Among the records below, which lines contain the string "head"? Report them.
****************************************
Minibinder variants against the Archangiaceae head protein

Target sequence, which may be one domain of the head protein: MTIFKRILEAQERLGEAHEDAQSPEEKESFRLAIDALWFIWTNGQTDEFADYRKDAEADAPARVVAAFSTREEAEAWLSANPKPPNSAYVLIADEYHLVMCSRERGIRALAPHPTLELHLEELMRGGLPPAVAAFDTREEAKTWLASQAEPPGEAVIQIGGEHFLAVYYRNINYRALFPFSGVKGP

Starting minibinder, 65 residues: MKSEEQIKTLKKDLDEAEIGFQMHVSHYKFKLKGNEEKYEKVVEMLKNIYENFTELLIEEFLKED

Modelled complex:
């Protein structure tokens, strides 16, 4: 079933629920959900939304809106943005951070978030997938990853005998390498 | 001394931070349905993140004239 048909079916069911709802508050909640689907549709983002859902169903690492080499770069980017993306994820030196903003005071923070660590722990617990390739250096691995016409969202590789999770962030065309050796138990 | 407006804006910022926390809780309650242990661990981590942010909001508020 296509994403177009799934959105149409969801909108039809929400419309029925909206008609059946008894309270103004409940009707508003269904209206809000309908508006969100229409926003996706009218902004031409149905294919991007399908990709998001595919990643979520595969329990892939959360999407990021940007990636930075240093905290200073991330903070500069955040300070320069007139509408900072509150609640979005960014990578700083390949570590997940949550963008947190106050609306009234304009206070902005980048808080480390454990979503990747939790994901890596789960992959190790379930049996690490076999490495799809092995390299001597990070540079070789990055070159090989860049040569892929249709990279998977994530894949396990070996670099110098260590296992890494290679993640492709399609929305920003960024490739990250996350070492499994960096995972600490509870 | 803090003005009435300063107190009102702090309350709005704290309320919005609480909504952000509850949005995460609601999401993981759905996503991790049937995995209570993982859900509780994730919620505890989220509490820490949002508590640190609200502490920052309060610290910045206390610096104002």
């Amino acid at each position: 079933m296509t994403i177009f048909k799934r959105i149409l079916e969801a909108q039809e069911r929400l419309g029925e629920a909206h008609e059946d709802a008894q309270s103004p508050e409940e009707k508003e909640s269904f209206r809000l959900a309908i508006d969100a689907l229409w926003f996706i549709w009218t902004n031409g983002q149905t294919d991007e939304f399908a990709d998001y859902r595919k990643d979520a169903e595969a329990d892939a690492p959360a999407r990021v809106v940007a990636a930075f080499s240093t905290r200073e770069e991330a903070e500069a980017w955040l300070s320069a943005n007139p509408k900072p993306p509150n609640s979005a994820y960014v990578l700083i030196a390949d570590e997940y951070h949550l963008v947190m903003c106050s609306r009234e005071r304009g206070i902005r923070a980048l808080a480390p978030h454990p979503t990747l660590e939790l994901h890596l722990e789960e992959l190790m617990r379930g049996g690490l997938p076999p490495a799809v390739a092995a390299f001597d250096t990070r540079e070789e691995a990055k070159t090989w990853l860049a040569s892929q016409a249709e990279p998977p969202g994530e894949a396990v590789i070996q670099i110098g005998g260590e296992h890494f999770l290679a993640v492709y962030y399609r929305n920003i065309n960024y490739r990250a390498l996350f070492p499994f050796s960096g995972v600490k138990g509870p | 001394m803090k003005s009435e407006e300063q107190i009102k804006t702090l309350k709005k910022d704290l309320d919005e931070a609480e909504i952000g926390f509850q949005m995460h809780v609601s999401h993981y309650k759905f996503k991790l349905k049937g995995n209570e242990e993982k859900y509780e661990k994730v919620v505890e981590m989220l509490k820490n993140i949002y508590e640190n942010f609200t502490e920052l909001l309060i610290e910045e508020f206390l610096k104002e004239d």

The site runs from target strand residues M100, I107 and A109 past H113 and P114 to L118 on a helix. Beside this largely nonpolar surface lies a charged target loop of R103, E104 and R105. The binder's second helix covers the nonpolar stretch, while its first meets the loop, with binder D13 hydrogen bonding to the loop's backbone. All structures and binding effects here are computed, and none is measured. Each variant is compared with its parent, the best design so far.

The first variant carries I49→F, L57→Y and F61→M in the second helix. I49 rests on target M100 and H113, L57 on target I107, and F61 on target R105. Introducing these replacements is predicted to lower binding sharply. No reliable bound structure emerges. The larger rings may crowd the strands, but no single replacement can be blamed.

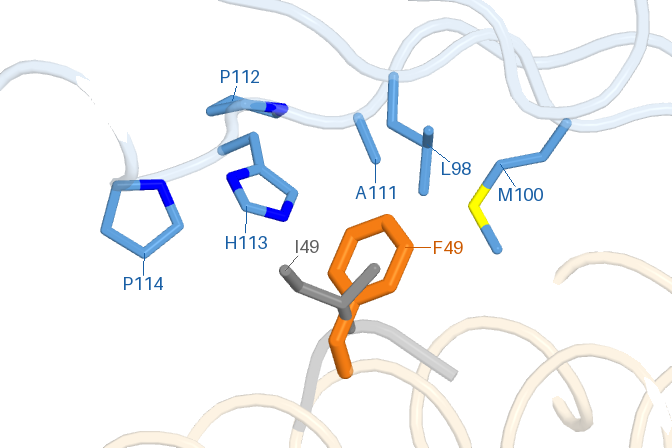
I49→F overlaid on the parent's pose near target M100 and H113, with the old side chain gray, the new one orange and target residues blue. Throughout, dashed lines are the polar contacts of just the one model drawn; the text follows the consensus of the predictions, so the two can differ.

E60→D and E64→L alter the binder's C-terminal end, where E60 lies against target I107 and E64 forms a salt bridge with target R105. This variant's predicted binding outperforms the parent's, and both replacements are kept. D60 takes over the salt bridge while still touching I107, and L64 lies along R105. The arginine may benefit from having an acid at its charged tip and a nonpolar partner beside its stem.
****************************************
#### FINAL ANSWER:
Minibinder variants against the Archangiaceae head protein
Target sequence, which may be one domain of the head protein: MTIFKRILEAQERLGEAHEDAQSPEEKESFRLAIDALWFIWTNGQTDEFADYRKDAEADAPARVVAAFSTREEAEAWLSANPKPPNSAYVLIADEYHLVMCSRERGIRALAPHPTLELHLEELMRGGLPPAVAAFDTREEAKTWLASQAEPPGEAVIQIGGEHFLAVYYRNINYRALFPFSGVKGP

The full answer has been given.